→ Work order:
Go over the entries below line by line, copying each one that contains the word "Repeated".

→ Saved data entries:

···

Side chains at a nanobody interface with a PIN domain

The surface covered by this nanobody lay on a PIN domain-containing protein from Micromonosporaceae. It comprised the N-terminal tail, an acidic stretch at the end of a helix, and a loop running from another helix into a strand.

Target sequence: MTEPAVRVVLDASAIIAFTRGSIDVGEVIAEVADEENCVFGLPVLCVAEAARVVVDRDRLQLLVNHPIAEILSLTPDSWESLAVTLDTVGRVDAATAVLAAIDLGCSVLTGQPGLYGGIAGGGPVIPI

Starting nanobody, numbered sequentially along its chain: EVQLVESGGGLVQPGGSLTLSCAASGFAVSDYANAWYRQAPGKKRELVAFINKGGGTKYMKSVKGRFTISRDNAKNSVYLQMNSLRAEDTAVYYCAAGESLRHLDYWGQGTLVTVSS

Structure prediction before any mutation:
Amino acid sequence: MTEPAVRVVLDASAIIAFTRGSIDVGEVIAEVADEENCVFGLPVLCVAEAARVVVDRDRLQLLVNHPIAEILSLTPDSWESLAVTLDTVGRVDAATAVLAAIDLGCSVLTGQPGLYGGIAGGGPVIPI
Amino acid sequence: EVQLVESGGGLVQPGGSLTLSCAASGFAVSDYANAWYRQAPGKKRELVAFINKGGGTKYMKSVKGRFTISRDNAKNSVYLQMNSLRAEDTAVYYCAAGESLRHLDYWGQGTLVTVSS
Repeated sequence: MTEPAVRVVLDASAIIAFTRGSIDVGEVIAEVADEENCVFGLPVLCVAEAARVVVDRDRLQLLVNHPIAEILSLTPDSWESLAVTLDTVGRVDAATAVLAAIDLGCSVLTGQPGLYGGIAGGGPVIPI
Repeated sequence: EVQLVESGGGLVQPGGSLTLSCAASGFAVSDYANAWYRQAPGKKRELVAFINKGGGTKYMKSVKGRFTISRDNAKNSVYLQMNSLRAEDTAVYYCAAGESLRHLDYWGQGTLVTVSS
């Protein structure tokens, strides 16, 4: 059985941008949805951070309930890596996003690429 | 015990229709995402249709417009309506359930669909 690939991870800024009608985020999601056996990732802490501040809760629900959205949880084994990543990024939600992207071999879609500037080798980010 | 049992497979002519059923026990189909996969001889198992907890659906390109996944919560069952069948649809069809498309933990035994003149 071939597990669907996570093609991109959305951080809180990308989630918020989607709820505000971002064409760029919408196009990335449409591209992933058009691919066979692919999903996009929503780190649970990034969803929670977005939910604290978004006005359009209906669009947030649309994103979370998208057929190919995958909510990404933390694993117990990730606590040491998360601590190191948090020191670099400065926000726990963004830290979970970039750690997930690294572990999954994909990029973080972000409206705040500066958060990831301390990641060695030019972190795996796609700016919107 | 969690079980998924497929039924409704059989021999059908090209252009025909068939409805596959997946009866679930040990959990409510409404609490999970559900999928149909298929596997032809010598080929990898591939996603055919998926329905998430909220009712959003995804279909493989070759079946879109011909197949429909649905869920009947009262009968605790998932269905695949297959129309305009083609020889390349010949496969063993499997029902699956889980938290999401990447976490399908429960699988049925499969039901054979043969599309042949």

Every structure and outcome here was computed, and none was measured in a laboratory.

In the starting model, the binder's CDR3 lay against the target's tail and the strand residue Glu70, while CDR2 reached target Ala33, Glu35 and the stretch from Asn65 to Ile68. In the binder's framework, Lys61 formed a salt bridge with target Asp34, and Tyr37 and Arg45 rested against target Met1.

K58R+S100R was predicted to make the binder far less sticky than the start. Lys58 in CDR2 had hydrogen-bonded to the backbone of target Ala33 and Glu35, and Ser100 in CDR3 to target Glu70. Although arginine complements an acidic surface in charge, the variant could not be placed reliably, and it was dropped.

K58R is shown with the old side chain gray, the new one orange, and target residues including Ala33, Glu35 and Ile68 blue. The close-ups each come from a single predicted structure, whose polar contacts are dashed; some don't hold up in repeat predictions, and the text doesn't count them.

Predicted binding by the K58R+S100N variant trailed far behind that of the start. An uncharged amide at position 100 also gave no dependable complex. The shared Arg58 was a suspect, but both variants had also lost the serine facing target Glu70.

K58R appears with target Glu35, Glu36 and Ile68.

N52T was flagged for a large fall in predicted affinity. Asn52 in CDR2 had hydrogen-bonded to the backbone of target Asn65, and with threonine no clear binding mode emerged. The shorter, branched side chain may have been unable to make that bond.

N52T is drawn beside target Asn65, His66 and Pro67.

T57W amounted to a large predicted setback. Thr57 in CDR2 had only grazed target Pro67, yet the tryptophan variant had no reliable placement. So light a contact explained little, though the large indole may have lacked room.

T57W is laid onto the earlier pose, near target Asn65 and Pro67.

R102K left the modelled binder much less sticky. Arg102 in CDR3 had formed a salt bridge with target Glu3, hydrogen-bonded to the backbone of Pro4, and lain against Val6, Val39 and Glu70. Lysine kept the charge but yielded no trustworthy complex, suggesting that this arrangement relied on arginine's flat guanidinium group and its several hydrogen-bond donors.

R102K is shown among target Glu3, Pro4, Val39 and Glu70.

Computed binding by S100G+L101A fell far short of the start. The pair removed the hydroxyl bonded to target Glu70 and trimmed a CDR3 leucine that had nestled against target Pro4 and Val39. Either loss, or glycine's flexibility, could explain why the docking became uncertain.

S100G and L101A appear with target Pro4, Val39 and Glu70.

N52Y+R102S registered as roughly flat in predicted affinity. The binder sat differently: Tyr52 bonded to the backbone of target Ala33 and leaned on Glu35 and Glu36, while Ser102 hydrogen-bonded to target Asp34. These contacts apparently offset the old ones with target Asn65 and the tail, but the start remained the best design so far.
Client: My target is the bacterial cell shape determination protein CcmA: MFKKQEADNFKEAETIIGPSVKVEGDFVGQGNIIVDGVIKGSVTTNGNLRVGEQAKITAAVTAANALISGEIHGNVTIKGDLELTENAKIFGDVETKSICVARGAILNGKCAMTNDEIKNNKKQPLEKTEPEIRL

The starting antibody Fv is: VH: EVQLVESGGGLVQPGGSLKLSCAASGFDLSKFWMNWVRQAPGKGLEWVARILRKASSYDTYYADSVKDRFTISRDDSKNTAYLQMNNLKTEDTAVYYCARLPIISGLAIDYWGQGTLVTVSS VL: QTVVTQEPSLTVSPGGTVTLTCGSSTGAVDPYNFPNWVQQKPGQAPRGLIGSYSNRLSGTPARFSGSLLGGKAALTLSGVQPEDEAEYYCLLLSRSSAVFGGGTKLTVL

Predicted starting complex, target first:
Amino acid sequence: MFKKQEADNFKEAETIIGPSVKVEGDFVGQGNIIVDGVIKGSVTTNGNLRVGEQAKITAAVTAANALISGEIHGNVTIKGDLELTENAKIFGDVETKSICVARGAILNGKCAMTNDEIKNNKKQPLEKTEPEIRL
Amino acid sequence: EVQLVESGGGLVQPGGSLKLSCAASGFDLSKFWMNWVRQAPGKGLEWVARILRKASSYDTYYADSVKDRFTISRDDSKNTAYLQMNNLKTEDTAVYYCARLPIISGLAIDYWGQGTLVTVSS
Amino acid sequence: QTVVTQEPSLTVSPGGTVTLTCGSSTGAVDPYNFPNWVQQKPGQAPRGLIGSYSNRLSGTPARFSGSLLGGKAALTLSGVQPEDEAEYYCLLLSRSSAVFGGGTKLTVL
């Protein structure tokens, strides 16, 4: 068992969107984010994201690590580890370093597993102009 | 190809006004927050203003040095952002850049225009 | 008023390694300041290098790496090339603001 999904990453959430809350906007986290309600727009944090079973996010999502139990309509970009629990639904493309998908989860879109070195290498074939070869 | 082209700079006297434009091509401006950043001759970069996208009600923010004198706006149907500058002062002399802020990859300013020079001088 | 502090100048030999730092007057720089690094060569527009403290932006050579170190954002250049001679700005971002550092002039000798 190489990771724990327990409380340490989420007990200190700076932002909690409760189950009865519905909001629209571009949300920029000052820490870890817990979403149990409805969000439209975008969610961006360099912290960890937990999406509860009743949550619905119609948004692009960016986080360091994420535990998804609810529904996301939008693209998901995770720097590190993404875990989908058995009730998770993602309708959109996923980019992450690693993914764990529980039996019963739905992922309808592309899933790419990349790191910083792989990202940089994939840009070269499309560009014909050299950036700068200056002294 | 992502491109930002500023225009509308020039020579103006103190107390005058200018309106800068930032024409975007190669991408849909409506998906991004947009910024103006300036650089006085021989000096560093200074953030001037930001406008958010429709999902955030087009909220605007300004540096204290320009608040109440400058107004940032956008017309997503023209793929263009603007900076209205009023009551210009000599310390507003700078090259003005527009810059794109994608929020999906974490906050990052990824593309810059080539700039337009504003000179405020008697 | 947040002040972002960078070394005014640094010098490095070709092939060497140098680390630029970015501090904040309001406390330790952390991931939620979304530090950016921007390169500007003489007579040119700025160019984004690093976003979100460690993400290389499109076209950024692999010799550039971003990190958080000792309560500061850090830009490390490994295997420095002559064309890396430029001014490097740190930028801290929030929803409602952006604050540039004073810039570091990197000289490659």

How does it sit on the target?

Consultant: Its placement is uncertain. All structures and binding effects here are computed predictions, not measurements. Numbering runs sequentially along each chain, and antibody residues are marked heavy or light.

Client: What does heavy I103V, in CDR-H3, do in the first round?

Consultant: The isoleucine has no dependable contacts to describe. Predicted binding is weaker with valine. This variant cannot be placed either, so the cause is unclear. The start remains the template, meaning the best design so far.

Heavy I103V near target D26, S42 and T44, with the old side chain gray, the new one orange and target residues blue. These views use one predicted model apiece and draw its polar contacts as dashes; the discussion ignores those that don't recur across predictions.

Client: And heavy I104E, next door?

···

→ Output of the exercise:
Repeated sequence: MTEPAVRVVLDASAIIAFTRGSIDVGEVIAEVADEENCVFGLPVLCVAEAARVVVDRDRLQLLVNHPIAEILSLTPDSWESLAVTLDTVGRVDAATAVLAAIDLGCSVLTGQPGLYGGIAGGGPVIPI
Repeated sequence: EVQLVESGGGLVQPGGSLTLSCAASGFAVSDYANAWYRQAPGKKRELVAFINKGGGTKYMKSVKGRFTISRDNAKNSVYLQMNSLRAEDTAVYYCAAGESLRHLDYWGQGTLVTVSS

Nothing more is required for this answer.